**Task to carry out**
When a line in the records contains the string "bridge", copy that line.

BEGIN Source information

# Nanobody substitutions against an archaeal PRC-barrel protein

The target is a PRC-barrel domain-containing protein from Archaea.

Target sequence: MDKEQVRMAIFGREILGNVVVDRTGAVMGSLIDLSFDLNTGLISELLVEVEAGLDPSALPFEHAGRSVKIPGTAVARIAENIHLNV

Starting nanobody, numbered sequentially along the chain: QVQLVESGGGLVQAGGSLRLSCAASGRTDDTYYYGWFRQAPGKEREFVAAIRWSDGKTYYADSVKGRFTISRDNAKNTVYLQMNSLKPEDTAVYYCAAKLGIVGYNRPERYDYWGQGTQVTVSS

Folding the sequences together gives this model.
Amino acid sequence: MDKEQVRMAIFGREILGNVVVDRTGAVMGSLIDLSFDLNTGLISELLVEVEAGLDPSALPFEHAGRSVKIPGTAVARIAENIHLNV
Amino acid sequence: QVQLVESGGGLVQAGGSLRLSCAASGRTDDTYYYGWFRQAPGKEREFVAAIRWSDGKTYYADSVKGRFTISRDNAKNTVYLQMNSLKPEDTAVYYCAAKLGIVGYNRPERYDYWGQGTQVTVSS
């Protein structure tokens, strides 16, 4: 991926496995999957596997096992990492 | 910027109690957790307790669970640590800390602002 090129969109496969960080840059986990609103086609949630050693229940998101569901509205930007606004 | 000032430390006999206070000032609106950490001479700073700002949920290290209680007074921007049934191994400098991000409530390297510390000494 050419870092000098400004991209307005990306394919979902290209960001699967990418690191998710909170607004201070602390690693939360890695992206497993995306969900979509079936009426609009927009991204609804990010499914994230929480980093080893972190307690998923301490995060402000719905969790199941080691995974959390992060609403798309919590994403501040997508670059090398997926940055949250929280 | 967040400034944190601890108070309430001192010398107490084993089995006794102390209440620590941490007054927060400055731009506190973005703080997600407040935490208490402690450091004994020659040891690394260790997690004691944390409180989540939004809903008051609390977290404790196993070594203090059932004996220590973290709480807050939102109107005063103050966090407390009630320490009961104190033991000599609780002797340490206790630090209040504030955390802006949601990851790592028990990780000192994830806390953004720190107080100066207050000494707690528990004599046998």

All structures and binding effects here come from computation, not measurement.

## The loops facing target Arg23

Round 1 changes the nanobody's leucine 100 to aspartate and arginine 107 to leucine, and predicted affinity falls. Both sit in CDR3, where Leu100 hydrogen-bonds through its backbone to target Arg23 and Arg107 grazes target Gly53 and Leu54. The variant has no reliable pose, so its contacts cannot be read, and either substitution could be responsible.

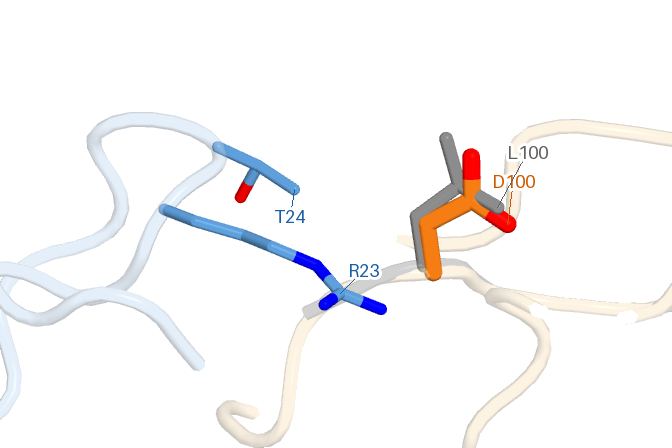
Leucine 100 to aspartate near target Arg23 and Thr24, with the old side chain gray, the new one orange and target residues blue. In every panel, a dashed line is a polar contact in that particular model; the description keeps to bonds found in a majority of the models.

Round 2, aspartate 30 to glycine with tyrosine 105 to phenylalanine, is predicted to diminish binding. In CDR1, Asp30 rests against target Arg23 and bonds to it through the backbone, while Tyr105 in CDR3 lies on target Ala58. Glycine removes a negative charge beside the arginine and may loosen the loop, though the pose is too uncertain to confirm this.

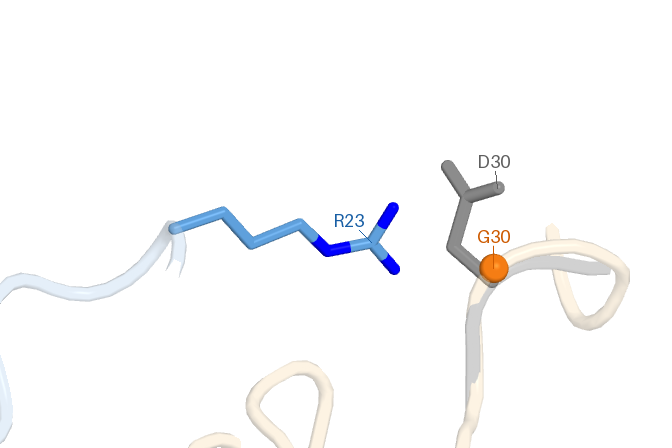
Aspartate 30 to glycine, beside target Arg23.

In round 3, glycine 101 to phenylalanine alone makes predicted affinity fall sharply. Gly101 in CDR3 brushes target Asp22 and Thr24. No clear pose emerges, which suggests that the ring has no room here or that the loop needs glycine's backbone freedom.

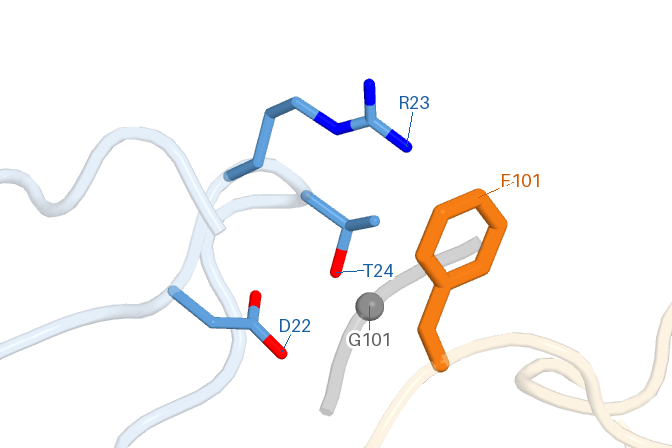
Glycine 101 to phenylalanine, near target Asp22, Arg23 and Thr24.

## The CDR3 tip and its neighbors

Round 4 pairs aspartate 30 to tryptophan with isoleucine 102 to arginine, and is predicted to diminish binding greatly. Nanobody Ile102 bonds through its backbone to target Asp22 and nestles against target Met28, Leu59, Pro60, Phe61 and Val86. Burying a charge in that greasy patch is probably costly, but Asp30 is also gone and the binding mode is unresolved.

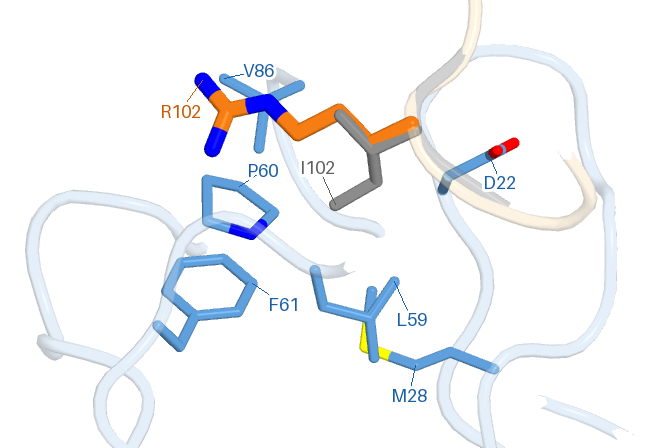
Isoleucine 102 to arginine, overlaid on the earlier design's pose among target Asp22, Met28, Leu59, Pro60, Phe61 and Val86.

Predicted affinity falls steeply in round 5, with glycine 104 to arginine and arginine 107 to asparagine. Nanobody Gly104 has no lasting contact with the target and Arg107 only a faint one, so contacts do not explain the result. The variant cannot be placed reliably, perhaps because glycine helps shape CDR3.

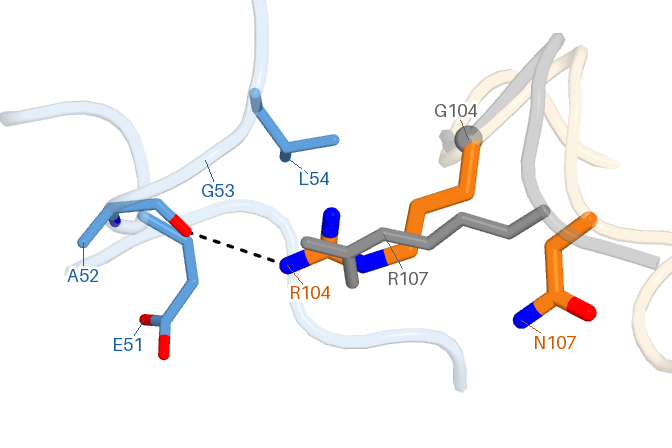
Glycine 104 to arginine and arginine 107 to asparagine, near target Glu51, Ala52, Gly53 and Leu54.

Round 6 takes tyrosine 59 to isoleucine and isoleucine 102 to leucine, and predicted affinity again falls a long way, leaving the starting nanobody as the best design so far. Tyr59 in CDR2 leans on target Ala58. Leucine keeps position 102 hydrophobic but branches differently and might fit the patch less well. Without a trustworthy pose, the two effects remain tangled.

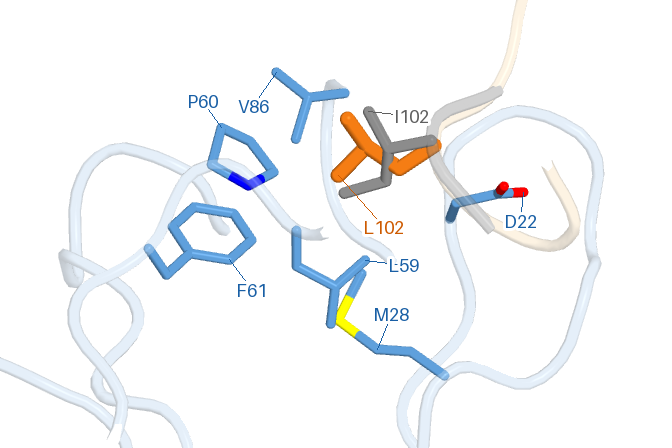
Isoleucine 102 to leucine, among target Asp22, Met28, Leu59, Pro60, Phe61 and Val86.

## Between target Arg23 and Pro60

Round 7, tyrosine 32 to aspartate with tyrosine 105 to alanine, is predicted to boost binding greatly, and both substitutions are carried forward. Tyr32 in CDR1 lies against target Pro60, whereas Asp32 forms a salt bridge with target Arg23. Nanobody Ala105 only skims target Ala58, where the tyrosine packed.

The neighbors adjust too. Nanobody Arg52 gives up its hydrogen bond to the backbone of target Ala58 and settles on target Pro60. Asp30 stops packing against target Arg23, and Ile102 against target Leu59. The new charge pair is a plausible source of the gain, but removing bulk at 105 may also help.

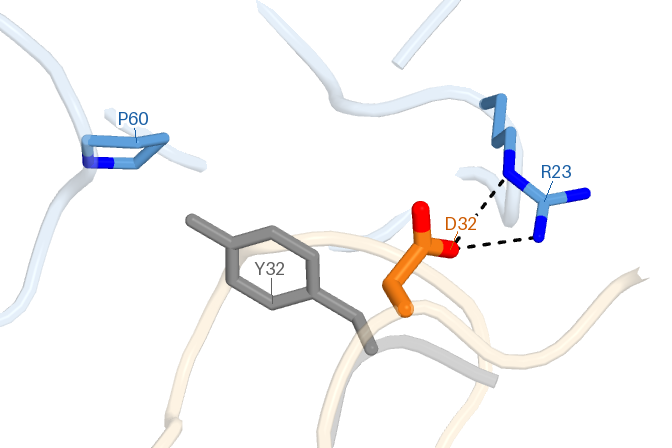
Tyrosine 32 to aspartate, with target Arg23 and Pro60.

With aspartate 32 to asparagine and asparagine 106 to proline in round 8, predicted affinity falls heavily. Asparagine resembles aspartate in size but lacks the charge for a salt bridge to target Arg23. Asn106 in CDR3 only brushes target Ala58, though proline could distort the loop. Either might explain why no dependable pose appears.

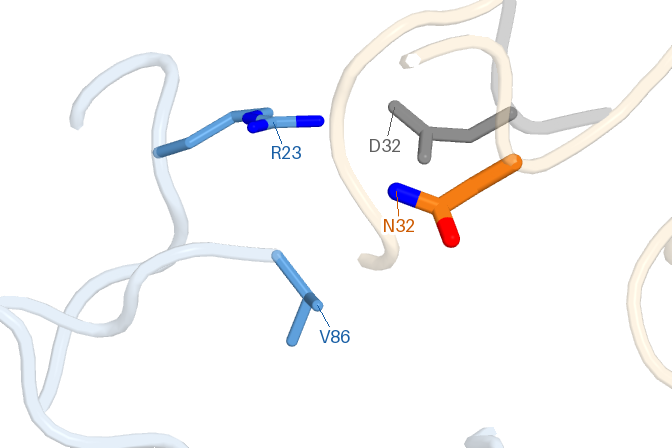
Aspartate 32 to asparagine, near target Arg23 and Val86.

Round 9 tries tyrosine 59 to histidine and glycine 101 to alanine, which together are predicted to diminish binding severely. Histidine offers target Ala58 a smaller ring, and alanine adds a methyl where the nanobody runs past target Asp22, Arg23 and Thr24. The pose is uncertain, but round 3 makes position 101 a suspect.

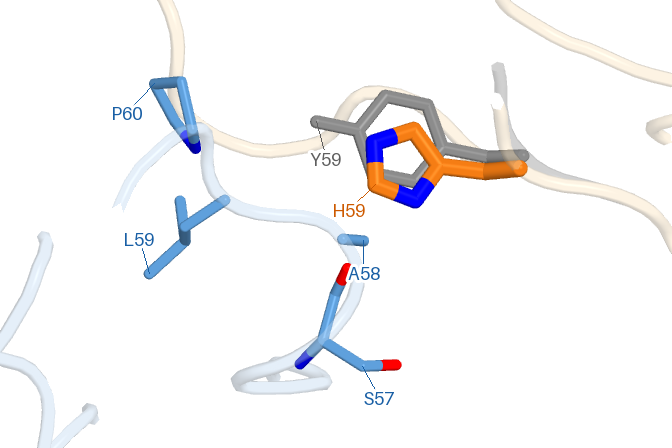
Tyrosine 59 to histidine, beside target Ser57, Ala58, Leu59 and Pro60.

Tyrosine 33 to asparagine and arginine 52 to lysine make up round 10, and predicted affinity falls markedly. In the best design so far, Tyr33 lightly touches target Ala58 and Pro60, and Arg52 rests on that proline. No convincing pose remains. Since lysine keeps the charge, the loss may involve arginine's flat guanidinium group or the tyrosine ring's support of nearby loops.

END Source information

**Written reply**
Round 7, tyrosine 32 to aspartate with tyrosine 105 to alanine, is predicted to boost binding greatly, and both substitutions are carried forward. Tyr32 in CDR1 lies against target Pro60, whereas Asp32 forms a salt bridge with target Arg23. Nanobody Ala105 only skims target Ala58, where the tyrosine packed.
With aspartate 32 to asparagine and asparagine 106 to proline in round 8, predicted affinity falls heavily. Asparagine resembles aspartate in size but lacks the charge for a salt bridge to target Arg23. Asn106 in CDR3 only brushes target Ala58, though proline could distort the loop. Either might explain why no dependable pose appears.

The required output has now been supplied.